= Jankia =

Village in Odisha

Jankia is a village in Khordha Tehsil in Khordha district of Odisha state, India. It is 18 km from district headquarters Khordha and 50 km from state capital Bhubaneswar on the Howrah–Chennai National Highway-No-16. It is around 55 km from Puri on the new Jagannath road. Jankia's postal code is 752020 and postal head office is Jankia. Odia is the local language.
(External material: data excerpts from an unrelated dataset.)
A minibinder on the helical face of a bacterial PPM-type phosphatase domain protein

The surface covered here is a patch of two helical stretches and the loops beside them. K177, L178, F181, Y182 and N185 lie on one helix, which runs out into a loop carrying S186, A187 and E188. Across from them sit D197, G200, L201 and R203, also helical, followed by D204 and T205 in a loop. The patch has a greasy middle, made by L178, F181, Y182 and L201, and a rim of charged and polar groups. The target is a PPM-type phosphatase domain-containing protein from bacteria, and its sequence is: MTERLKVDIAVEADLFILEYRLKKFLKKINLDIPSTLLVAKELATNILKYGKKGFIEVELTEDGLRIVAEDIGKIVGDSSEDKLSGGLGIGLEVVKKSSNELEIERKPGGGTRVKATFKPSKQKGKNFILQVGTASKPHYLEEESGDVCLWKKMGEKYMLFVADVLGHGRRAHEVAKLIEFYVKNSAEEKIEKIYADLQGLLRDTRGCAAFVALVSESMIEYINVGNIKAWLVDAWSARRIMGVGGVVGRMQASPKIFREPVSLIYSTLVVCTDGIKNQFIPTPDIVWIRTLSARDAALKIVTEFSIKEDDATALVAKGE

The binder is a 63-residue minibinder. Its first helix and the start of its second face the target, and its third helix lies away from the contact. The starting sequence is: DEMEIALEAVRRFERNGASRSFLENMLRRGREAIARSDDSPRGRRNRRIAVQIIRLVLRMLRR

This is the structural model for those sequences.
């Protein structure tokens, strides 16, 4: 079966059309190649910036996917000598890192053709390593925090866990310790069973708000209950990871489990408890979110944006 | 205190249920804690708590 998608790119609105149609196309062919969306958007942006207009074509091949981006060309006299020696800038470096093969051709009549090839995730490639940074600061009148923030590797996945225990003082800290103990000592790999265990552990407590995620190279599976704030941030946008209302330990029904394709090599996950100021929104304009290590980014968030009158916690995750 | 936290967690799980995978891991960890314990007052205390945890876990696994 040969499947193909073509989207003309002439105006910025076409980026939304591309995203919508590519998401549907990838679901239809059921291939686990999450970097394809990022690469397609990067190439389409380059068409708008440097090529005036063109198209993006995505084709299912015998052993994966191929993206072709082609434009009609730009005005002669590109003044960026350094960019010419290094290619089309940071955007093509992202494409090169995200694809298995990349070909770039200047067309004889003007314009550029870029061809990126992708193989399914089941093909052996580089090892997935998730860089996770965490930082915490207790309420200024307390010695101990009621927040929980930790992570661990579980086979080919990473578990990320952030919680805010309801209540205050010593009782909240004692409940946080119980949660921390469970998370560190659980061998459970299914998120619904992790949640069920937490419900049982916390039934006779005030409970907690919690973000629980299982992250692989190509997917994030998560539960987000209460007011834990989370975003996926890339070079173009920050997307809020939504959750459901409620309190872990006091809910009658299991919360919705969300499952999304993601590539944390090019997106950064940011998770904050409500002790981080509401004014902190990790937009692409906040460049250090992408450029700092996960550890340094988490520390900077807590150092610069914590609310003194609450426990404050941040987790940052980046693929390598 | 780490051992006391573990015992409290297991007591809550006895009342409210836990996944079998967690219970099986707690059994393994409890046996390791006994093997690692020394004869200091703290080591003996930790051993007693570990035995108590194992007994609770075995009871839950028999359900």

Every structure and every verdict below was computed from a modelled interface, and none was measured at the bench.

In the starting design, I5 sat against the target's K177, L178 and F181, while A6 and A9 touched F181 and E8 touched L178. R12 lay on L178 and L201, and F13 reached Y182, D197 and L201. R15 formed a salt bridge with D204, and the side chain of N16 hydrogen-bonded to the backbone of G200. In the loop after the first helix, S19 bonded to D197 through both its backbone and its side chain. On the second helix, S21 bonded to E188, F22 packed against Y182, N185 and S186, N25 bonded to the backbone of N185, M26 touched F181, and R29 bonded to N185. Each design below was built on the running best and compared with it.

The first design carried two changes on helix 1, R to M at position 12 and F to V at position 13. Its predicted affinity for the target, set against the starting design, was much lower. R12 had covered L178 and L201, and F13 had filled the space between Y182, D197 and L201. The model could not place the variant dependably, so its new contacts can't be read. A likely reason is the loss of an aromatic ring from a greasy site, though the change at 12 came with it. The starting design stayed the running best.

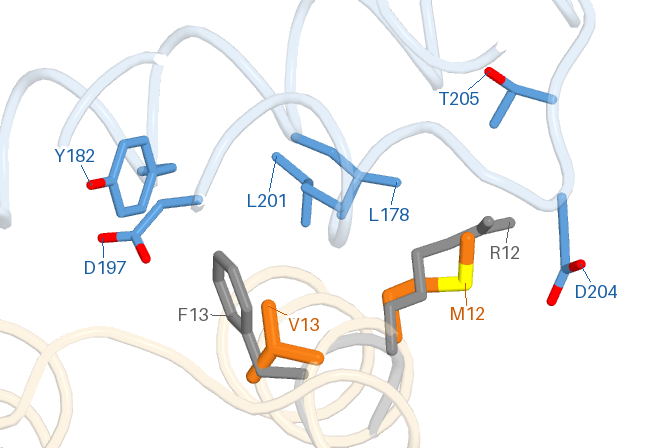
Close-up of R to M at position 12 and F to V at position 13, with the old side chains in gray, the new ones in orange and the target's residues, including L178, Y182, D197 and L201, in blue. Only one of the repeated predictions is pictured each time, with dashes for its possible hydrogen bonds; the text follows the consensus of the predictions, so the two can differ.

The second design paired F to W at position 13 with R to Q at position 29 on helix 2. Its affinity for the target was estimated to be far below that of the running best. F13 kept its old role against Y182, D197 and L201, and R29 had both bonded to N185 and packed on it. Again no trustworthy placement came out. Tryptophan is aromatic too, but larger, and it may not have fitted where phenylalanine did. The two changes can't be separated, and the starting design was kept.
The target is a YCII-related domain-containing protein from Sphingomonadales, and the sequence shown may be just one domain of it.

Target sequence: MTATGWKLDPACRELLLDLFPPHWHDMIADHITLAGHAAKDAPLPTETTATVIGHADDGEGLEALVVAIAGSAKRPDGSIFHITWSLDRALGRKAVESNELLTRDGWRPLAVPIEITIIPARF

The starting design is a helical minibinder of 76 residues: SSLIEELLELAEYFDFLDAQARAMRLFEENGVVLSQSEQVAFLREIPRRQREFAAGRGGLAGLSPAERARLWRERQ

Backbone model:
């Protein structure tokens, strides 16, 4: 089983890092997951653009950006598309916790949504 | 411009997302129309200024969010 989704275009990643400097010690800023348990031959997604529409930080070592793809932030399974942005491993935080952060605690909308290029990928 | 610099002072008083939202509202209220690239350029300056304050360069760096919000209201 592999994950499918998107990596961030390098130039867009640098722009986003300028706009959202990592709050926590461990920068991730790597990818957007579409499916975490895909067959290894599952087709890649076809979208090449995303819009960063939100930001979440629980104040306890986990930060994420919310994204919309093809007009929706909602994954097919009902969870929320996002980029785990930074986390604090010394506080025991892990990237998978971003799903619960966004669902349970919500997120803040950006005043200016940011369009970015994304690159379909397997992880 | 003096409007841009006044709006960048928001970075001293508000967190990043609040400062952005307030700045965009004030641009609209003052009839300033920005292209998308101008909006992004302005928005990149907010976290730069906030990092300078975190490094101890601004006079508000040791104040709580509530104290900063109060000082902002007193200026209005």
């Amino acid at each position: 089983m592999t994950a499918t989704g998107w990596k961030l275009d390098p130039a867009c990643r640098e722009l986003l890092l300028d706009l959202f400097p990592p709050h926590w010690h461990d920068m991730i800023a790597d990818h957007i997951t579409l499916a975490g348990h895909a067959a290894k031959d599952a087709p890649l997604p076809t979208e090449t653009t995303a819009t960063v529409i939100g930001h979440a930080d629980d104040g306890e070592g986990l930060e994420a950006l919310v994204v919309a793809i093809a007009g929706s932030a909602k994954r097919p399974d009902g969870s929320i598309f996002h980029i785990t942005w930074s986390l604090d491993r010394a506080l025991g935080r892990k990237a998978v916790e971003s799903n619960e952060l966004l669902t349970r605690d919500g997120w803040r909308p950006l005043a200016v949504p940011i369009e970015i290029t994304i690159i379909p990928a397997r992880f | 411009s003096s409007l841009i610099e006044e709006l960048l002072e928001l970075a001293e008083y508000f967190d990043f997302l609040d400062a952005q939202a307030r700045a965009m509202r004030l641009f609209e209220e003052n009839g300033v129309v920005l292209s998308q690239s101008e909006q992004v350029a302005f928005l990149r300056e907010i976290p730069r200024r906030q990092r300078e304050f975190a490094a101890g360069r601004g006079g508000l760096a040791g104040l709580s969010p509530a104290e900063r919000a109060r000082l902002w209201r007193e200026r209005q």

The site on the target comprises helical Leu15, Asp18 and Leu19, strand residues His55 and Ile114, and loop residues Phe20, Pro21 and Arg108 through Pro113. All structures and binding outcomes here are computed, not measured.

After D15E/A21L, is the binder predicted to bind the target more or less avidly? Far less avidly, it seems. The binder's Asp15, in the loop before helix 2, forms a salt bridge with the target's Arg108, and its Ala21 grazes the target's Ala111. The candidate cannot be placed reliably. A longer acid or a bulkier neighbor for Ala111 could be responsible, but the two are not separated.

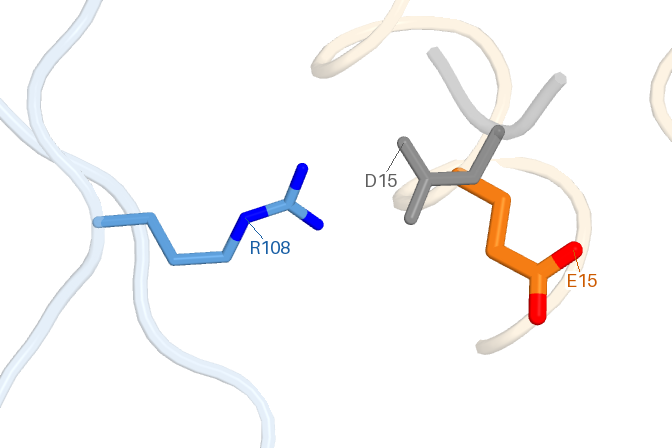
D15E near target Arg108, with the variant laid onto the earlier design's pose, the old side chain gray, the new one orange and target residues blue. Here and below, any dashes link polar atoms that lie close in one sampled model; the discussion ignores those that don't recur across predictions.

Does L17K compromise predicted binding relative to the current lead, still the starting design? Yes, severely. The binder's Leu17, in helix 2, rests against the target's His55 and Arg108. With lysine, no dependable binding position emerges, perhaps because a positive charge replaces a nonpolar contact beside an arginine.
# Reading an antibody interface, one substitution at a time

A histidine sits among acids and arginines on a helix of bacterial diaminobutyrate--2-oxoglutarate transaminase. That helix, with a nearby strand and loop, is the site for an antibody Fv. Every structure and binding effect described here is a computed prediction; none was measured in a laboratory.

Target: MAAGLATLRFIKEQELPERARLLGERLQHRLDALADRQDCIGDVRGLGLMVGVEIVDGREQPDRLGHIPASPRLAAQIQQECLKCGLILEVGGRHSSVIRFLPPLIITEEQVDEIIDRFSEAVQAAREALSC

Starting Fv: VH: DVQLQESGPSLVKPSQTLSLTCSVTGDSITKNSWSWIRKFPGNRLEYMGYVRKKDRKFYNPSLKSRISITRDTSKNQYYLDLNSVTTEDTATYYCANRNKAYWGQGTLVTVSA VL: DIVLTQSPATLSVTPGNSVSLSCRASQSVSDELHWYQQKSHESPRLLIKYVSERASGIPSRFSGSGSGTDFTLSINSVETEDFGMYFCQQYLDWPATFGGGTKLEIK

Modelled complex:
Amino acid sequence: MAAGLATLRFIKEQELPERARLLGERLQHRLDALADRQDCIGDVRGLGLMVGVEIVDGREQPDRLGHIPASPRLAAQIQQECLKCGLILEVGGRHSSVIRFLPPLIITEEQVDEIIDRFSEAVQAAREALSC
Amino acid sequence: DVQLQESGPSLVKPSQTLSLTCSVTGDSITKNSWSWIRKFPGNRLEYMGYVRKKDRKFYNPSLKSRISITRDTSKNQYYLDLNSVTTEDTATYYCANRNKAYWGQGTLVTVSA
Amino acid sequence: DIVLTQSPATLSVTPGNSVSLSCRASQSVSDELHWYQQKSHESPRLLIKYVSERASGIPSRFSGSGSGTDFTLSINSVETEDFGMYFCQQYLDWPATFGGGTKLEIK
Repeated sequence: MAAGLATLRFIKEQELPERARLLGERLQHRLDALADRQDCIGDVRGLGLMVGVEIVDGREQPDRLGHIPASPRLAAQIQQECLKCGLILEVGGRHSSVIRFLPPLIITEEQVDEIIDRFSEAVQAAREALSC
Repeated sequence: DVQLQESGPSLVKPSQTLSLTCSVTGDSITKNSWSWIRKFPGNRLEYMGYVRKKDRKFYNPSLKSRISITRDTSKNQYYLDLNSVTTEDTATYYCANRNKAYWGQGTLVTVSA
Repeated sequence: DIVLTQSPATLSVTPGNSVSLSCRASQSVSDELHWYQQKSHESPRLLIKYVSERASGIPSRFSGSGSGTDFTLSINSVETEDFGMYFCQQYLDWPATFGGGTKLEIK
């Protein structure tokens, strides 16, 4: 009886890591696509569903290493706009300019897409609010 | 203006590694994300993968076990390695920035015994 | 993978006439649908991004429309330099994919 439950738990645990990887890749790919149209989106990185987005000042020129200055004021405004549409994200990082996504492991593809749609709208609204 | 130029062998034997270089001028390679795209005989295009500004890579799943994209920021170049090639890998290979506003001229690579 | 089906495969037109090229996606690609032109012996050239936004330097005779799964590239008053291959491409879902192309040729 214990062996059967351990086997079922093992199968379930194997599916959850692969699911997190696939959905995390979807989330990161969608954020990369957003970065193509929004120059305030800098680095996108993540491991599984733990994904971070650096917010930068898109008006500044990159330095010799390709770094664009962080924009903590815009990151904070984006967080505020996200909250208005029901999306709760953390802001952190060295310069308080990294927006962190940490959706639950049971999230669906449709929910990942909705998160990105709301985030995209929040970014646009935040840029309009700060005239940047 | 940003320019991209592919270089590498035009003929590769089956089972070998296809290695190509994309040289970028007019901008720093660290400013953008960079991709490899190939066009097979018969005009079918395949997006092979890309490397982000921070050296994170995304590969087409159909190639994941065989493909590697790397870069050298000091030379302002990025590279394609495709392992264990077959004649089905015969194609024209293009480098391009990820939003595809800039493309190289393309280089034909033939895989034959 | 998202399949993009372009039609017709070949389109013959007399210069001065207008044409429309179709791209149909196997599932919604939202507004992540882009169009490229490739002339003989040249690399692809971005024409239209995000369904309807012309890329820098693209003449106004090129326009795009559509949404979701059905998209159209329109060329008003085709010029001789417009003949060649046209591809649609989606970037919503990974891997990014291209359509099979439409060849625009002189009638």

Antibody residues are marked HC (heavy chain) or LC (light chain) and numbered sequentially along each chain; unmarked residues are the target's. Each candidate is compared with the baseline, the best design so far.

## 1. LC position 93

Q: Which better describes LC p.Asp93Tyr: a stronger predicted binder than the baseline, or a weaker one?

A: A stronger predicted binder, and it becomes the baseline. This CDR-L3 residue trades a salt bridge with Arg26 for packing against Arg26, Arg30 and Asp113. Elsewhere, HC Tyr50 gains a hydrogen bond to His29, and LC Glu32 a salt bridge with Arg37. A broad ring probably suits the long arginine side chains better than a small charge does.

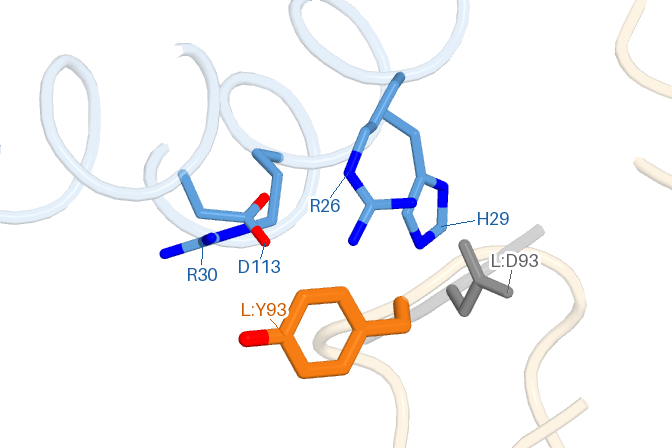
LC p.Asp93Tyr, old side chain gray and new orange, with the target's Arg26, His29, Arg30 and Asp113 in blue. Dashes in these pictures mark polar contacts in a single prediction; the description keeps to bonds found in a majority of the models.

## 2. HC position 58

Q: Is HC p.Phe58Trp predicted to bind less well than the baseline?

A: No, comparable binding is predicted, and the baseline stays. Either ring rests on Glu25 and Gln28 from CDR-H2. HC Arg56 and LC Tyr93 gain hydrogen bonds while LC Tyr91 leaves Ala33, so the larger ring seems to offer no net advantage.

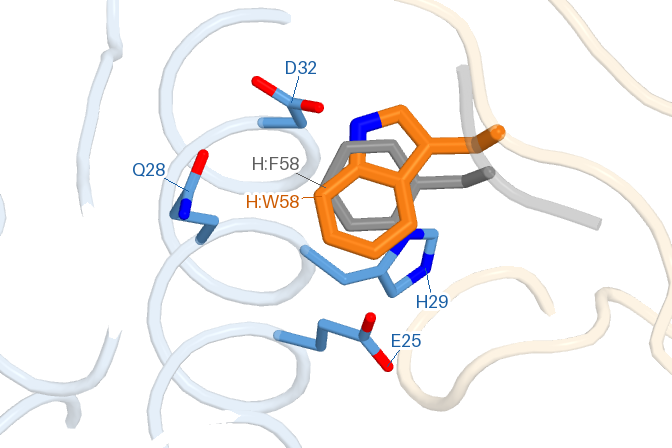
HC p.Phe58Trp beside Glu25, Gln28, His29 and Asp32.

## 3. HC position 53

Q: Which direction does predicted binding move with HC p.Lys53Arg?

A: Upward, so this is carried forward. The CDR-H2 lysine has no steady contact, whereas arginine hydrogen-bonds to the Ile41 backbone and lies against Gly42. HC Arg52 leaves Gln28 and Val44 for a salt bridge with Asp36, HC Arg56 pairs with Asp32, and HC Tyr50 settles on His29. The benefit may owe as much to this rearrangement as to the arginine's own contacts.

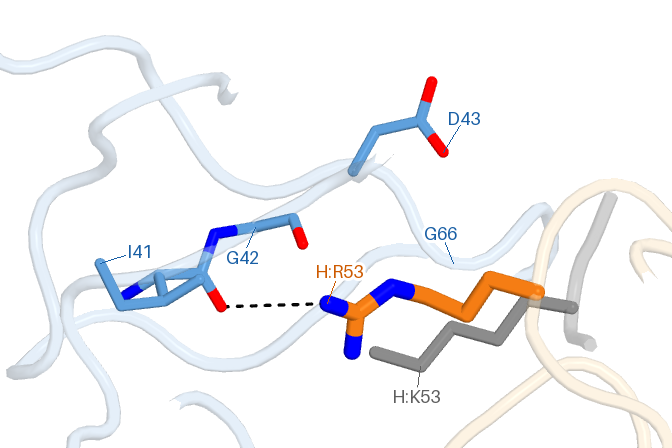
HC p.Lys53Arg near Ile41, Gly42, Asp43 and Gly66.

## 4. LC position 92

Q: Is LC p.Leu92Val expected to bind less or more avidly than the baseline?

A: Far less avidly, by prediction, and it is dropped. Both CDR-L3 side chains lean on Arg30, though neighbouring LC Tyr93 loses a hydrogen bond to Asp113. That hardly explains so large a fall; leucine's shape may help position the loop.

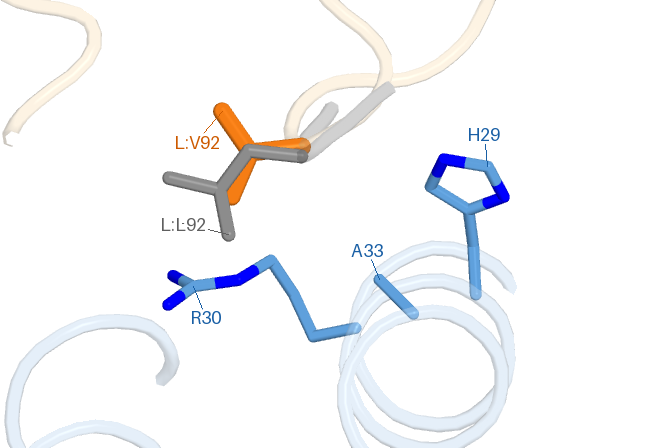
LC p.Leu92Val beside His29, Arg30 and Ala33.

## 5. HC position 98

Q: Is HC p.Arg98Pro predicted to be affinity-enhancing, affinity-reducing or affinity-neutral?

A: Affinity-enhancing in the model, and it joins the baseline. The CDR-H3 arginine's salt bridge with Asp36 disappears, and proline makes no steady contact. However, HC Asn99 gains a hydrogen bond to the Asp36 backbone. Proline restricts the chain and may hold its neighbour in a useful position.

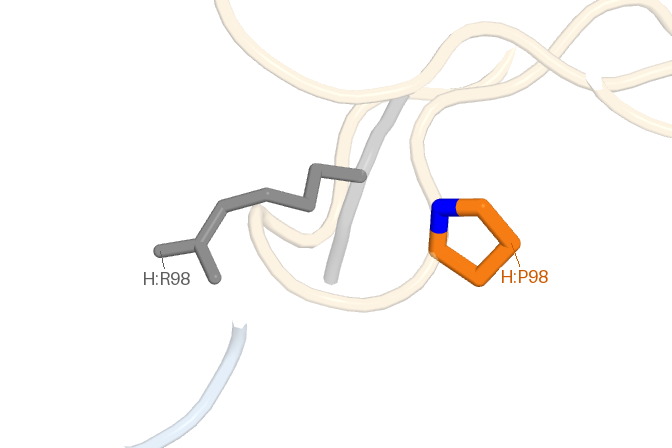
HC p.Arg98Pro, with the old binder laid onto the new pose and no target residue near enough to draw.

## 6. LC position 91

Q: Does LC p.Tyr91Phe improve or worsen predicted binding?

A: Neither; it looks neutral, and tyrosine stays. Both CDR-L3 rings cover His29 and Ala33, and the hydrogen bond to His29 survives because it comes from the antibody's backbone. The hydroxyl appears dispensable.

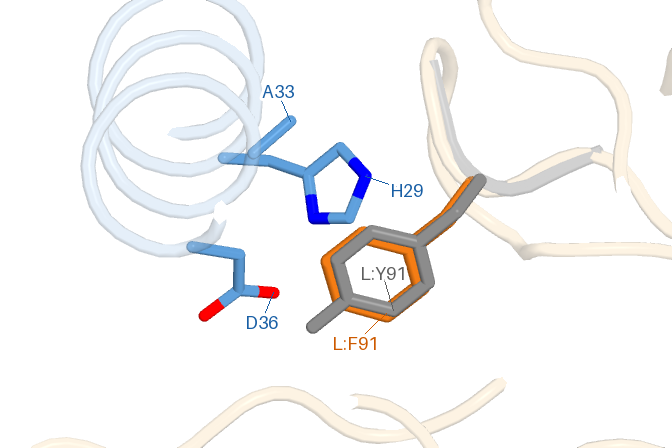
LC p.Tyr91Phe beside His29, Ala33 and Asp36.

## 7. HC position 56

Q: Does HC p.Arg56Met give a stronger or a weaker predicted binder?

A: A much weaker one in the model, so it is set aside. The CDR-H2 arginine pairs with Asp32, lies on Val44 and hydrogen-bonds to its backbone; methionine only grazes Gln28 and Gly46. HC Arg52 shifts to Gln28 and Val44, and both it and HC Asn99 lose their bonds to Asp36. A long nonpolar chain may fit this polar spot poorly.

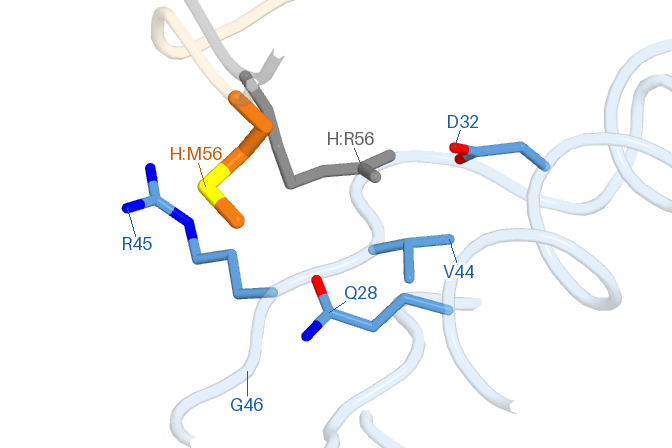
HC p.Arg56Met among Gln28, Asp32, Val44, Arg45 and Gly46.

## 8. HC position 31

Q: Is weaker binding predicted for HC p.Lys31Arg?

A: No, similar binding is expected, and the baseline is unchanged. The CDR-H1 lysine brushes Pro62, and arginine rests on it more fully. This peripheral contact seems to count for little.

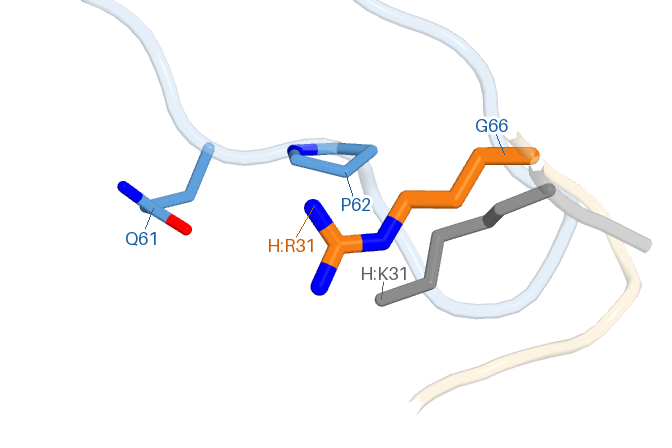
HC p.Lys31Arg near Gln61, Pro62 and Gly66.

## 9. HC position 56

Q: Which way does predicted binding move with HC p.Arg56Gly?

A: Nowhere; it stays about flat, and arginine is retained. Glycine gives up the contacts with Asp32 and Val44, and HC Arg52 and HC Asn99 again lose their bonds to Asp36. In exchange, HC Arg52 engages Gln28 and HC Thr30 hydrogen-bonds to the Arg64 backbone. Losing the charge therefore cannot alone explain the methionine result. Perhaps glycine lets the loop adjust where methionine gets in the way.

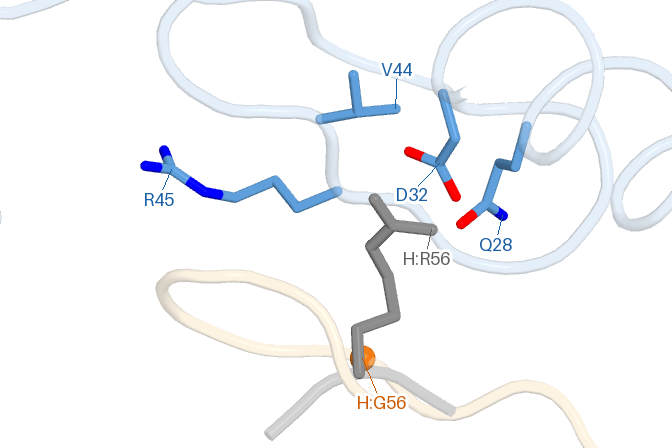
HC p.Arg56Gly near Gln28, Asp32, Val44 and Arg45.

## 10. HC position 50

Nearby villages to Jankia are: Jankia-Nuagaon (2 km), Ramabili (2 km), Olasingh (4 km), Chhannagiri (4 km), Rameswar (4 km), Kalarajhar (7 km), and Gopinathpur (9 km). Jankia is surrounded by Ranapur Tehsil to the west, Tangi Tehsil to the south, Begunia Tehsil to the north, Khordha Tehsil to the north. Khordha, Tangi, Jatani, Bhubaneswar, and Puri are the nearby cities to Jankia.

==Transport==
It is well connected with Bhubaneswar, Khordha, Puri, Berhampur etc. Golabai railway station and Nirakarpur railway station are the very nearby railway stations to Jankia. However, Bhubaneswar railway station is a major railway station 48 km near to Jankia.